** AIM OF THE TASK **
Each entry, from beginning to end, is to be transcribed verbatim.

────

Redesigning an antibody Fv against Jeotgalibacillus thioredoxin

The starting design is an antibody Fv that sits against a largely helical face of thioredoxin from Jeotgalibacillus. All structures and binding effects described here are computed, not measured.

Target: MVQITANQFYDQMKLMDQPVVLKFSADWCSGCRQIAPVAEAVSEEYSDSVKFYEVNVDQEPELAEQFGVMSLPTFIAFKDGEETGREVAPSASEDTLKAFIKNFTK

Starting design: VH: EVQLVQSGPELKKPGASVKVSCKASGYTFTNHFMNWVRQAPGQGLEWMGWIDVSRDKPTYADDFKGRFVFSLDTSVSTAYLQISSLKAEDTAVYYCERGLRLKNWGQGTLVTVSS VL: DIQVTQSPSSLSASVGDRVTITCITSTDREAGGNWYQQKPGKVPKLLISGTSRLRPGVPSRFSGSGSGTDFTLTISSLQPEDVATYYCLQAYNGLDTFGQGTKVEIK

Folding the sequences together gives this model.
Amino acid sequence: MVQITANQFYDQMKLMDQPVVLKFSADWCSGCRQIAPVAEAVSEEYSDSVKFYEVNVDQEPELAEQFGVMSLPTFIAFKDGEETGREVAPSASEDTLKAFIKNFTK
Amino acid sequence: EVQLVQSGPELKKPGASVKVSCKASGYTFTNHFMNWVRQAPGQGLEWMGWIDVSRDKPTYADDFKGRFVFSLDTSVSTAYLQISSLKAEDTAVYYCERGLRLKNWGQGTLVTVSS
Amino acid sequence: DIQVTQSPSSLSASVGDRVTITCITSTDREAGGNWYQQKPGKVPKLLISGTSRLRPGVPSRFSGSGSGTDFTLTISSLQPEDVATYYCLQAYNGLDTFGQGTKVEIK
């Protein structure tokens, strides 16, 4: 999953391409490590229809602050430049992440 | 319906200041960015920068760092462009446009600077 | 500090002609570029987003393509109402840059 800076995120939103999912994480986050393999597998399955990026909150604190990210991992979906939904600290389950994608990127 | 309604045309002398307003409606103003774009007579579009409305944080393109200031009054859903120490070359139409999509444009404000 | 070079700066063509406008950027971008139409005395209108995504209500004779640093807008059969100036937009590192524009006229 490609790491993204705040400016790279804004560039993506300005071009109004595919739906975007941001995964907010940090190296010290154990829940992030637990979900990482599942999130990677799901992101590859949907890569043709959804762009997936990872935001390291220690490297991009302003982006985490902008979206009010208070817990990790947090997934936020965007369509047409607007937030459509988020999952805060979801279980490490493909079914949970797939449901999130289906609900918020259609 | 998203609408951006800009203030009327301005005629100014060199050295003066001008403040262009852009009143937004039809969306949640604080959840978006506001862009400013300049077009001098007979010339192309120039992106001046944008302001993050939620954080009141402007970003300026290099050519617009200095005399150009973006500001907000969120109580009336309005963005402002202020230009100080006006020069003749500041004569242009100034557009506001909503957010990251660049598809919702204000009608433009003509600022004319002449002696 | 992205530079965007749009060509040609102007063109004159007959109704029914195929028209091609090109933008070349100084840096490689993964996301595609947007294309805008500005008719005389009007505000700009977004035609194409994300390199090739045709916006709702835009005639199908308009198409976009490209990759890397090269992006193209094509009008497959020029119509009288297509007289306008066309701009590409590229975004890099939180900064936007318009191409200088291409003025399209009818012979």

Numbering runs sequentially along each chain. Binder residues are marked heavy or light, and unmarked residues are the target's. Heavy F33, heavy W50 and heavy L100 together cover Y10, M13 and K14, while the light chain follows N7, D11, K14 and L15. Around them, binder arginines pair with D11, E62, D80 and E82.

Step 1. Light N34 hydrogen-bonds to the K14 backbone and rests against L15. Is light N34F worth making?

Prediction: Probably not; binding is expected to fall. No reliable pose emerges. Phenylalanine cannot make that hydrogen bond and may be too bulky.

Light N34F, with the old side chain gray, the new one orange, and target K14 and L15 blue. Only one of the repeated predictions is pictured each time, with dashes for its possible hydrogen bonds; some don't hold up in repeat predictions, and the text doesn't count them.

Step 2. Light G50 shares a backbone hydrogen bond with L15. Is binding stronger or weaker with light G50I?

────

** WRITTEN RESPONSE **
Redesigning an antibody Fv against Jeotgalibacillus thioredoxin

The starting design is an antibody Fv that sits against a largely helical face of thioredoxin from Jeotgalibacillus. All structures and binding effects described here are computed, not measured.

Target: MVQITANQFYDQMKLMDQPVVLKFSADWCSGCRQIAPVAEAVSEEYSDSVKFYEVNVDQEPELAEQFGVMSLPTFIAFKDGEETGREVAPSASEDTLKAFIKNFTK

Starting design: VH: EVQLVQSGPELKKPGASVKVSCKASGYTFTNHFMNWVRQAPGQGLEWMGWIDVSRDKPTYADDFKGRFVFSLDTSVSTAYLQISSLKAEDTAVYYCERGLRLKNWGQGTLVTVSS VL: DIQVTQSPSSLSASVGDRVTITCITSTDREAGGNWYQQKPGKVPKLLISGTSRLRPGVPSRFSGSGSGTDFTLTISSLQPEDVATYYCLQAYNGLDTFGQGTKVEIK

Folding the sequences together gives this model.
Amino acid sequence: MVQITANQFYDQMKLMDQPVVLKFSADWCSGCRQIAPVAEAVSEEYSDSVKFYEVNVDQEPELAEQFGVMSLPTFIAFKDGEETGREVAPSASEDTLKAFIKNFTK
Amino acid sequence: EVQLVQSGPELKKPGASVKVSCKASGYTFTNHFMNWVRQAPGQGLEWMGWIDVSRDKPTYADDFKGRFVFSLDTSVSTAYLQISSLKAEDTAVYYCERGLRLKNWGQGTLVTVSS
Amino acid sequence: DIQVTQSPSSLSASVGDRVTITCITSTDREAGGNWYQQKPGKVPKLLISGTSRLRPGVPSRFSGSGSGTDFTLTISSLQPEDVATYYCLQAYNGLDTFGQGTKVEIK
């Protein structure tokens, strides 16, 4: 999953391409490590229809602050430049992440 | 319906200041960015920068760092462009446009600077 | 500090002609570029987003393509109402840059 800076995120939103999912994480986050393999597998399955990026909150604190990210991992979906939904600290389950994608990127 | 309604045309002398307003409606103003774009007579579009409305944080393109200031009054859903120490070359139409999509444009404000 | 070079700066063509406008950027971008139409005395209108995504209500004779640093807008059969100036937009590192524009006229 490609790491993204705040400016790279804004560039993506300005071009109004595919739906975007941001995964907010940090190296010290154990829940992030637990979900990482599942999130990677799901992101590859949907890569043709959804762009997936990872935001390291220690490297991009302003982006985490902008979206009010208070817990990790947090997934936020965007369509047409607007937030459509988020999952805060979801279980490490493909079914949970797939449901999130289906609900918020259609 | 998203609408951006800009203030009327301005005629100014060199050295003066001008403040262009852009009143937004039809969306949640604080959840978006506001862009400013300049077009001098007979010339192309120039992106001046944008302001993050939620954080009141402007970003300026290099050519617009200095005399150009973006500001907000969120109580009336309005963005402002202020230009100080006006020069003749500041004569242009100034557009506001909503957010990251660049598809919702204000009608433009003509600022004319002449002696 | 992205530079965007749009060509040609102007063109004159007959109704029914195929028209091609090109933008070349100084840096490689993964996301595609947007294309805008500005008719005389009007505000700009977004035609194409994300390199090739045709916006709702835009005639199908308009198409976009490209990759890397090269992006193209094509009008497959020029119509009288297509007289306008066309701009590409590229975004890099939180900064936007318009191409200088291409003025399209009818012979």

Numbering runs sequentially along each chain. Binder residues are marked heavy or light, and unmarked residues are the target's. Heavy F33, heavy W50 and heavy L100 together cover Y10, M13 and K14, while the light chain follows N7, D11, K14 and L15. Around them, binder arginines pair with D11, E62, D80 and E82.

Step 1. Light N34 hydrogen-bonds to the K14 backbone and rests against L15. Is light N34F worth making?

Prediction: Probably not; binding is expected to fall. No reliable pose emerges. Phenylalanine cannot make that hydrogen bond and may be too bulky.

Light N34F, with the old side chain gray, the new one orange, and target K14 and L15 blue. Only one of the repeated predictions is pictured each time, with dashes for its possible hydrogen bonds; some don't hold up in repeat predictions, and the text doesn't count them.

Step 2. Light G50 shares a backbone hydrogen bond with L15. Is binding stronger or weaker with light G50I?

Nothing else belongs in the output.